Gravity's Lost is a video essay that explores themes of haunting, memory and the decay of archives and self(s). The poetic essay appears as a text overlay on-top of an IMVU digital avatar who dances, reads and interacts with objects and ruins that float in a virtual environment I created, inspired by Sailor Moon's Negaverse, as well as the space junk, remnants of satellites and archival matter that might be left adrift in a speculative apocalypse. The work is a sort of queer cruise through the afterlives of memories and queer communities that refuse to be erased, even as digital algo's and "community guidelines" censure, delete and shadow-ban subjects that fall outside of heteronormativity.
Morris Fox (he/they) is a queer-gothic artist/writer, and an Interdisciplinary Humanities PhD candidate at Concordia (Tiohtiá:ke-Mooniyang-Montréal). Fox’s practice cruises the haunted house for feelings of community. Words and materials become a net that enmeshes, become a necropolis, a cemetery of desire. He interconnects eco-poetry, self-performance, VR, video, textiles, chainmaille, with queer material research, rubbing against ruins of memory, shimmering with apocalyptic imaginaries.
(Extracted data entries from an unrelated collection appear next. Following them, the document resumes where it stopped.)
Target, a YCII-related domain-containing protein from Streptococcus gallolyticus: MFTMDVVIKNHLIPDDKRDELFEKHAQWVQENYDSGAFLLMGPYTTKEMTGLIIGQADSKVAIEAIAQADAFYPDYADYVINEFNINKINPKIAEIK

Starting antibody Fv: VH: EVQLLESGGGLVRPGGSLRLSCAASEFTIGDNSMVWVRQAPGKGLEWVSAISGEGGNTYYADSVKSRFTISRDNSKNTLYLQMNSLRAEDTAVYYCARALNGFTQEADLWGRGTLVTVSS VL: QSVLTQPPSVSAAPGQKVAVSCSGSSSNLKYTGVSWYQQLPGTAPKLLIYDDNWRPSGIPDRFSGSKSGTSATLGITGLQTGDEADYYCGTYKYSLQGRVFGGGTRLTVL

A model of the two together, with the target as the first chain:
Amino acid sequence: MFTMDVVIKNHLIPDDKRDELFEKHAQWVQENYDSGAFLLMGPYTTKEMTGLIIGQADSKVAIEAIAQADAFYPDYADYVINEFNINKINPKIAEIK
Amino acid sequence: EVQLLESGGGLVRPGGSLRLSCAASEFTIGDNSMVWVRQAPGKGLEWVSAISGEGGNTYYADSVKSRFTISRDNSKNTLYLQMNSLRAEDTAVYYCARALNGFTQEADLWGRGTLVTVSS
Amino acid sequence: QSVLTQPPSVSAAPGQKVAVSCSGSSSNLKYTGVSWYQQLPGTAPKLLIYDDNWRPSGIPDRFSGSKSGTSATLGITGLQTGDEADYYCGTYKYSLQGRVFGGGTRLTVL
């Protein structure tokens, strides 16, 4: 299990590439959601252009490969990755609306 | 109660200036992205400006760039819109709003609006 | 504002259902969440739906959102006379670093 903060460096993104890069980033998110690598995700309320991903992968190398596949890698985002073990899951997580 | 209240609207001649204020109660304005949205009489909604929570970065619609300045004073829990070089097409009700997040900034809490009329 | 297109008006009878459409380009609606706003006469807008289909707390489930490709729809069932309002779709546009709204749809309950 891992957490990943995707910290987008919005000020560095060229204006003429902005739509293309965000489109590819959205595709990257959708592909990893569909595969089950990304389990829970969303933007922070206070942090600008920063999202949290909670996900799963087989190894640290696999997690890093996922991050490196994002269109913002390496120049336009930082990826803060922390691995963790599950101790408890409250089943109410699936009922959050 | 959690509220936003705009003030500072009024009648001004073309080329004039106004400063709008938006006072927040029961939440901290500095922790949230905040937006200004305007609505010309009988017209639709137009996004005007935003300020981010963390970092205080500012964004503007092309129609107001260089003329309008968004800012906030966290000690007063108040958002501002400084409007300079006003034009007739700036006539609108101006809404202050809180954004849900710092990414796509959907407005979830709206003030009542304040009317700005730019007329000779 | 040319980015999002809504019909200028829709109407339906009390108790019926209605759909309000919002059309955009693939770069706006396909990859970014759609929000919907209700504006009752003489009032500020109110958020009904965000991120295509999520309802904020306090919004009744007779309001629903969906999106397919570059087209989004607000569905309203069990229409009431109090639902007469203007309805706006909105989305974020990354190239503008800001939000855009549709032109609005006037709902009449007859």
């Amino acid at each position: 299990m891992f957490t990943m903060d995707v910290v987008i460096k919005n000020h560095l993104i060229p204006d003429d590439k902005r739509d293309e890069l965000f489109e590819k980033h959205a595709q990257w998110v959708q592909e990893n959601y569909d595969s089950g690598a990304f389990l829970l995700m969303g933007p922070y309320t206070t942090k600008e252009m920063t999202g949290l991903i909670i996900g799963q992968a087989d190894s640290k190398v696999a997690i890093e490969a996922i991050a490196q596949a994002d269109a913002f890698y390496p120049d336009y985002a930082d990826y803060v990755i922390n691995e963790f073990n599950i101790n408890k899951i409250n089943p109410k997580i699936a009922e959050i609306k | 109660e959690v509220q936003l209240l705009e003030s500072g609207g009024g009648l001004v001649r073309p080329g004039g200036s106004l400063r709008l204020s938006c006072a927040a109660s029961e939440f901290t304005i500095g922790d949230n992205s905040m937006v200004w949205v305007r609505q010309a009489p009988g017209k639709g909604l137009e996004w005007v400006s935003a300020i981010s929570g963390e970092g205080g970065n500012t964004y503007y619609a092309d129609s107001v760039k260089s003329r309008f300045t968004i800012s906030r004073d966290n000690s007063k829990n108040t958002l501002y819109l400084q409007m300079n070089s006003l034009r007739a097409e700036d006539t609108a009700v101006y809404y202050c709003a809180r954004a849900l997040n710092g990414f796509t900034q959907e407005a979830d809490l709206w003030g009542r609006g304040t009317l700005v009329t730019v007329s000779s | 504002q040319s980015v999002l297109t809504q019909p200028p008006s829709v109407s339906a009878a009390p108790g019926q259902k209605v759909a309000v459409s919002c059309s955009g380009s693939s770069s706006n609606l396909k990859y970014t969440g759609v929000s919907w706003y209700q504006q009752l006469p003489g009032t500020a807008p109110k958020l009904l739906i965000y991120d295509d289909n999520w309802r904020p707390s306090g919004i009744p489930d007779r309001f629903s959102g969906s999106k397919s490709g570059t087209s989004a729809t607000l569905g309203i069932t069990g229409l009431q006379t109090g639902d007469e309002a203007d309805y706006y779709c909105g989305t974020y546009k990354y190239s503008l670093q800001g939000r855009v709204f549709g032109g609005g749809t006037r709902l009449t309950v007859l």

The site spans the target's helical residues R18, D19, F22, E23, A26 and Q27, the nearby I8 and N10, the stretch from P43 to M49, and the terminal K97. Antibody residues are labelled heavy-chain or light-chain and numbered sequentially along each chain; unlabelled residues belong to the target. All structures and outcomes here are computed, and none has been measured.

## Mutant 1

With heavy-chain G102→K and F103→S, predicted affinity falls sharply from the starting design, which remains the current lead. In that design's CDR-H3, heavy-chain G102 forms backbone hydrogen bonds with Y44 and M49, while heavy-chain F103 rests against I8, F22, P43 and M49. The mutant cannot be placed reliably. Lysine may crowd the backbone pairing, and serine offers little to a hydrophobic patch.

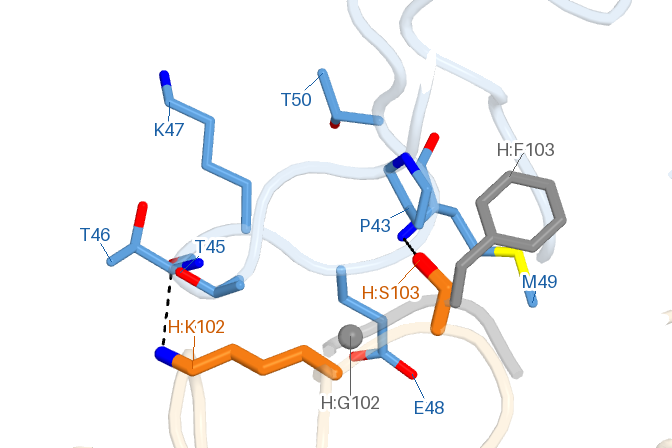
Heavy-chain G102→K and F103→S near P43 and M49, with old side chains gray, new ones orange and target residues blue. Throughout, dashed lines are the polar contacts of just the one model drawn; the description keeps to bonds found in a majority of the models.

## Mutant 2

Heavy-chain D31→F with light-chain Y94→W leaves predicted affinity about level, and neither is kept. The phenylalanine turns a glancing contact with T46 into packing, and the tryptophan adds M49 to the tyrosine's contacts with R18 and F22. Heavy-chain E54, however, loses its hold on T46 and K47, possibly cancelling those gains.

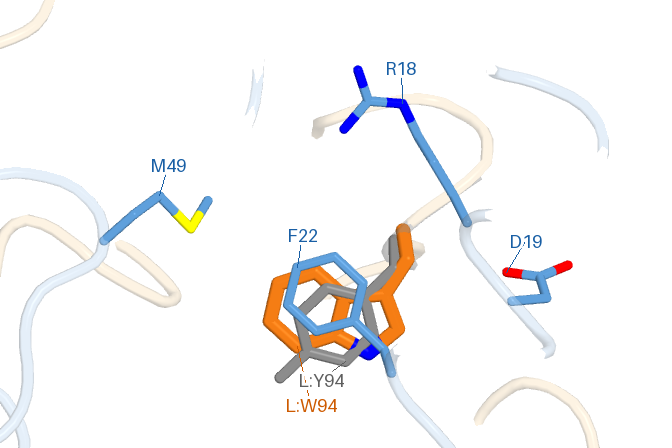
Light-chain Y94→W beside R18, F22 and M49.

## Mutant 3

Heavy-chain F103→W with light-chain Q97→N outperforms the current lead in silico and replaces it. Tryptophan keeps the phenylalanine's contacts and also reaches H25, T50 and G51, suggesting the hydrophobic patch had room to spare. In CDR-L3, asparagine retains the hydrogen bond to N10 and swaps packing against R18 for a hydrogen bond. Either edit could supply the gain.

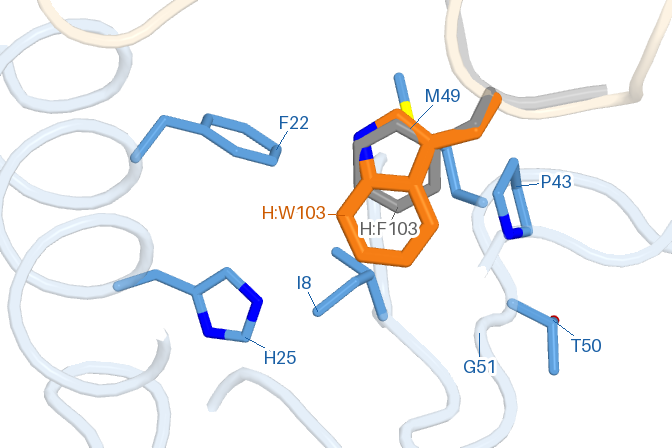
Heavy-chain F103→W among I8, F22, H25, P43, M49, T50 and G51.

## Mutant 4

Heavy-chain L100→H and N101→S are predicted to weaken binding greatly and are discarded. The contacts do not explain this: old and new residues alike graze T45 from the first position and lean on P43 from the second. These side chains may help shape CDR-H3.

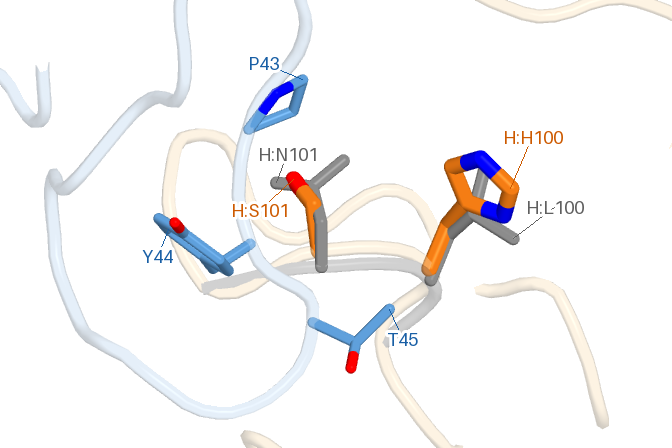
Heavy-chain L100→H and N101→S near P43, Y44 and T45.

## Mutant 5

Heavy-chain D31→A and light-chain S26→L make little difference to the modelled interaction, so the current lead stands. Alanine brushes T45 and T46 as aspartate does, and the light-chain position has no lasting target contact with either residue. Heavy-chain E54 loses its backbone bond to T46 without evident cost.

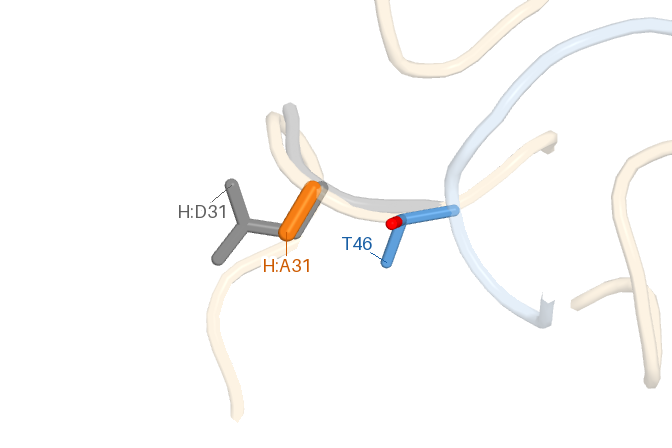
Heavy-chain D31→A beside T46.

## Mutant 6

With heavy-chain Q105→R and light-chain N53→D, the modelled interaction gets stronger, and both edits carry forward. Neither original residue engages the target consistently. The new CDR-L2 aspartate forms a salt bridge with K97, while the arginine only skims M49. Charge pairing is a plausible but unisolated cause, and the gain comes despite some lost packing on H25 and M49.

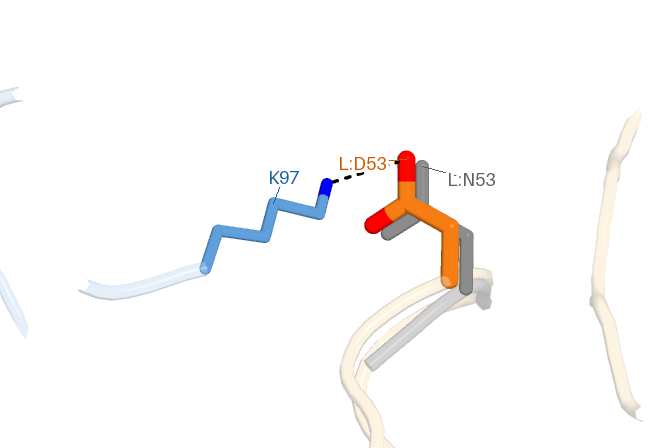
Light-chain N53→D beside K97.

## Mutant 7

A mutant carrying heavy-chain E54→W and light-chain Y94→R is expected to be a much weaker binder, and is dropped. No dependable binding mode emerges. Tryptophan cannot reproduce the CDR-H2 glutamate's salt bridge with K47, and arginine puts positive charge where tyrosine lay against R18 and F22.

Fox graduated from SAIC’s Low Residency MFA (2018), and Concordia’s Studio Arts BFA (2011). Past exhibitions include: Regarde! Tiotiá:ke (2023), Sex Ecologies: Becoming Plastic, Stoveworks (2023), Psionic Hope, Astonishing Dream, Trinity Square Video (2023), My Gay Mediaeval Times, Spacemaker II, (2022), Vestiges&Remains, Artcite Inc., (2022), Claudia Hart’s Ludicy, Hyphen Hubs (2021), Gothwerk, Hotwheelz Festival (2020). Fox interned at the Icelandic Textile Centre, Blönduós (2020), and completed artist residencies including NES, Skagaströnd (2019), Icelandic Textile Centre (2019), Artscape Gibraltar Point, (2018). He is a member of the collective QueerSoftOrange.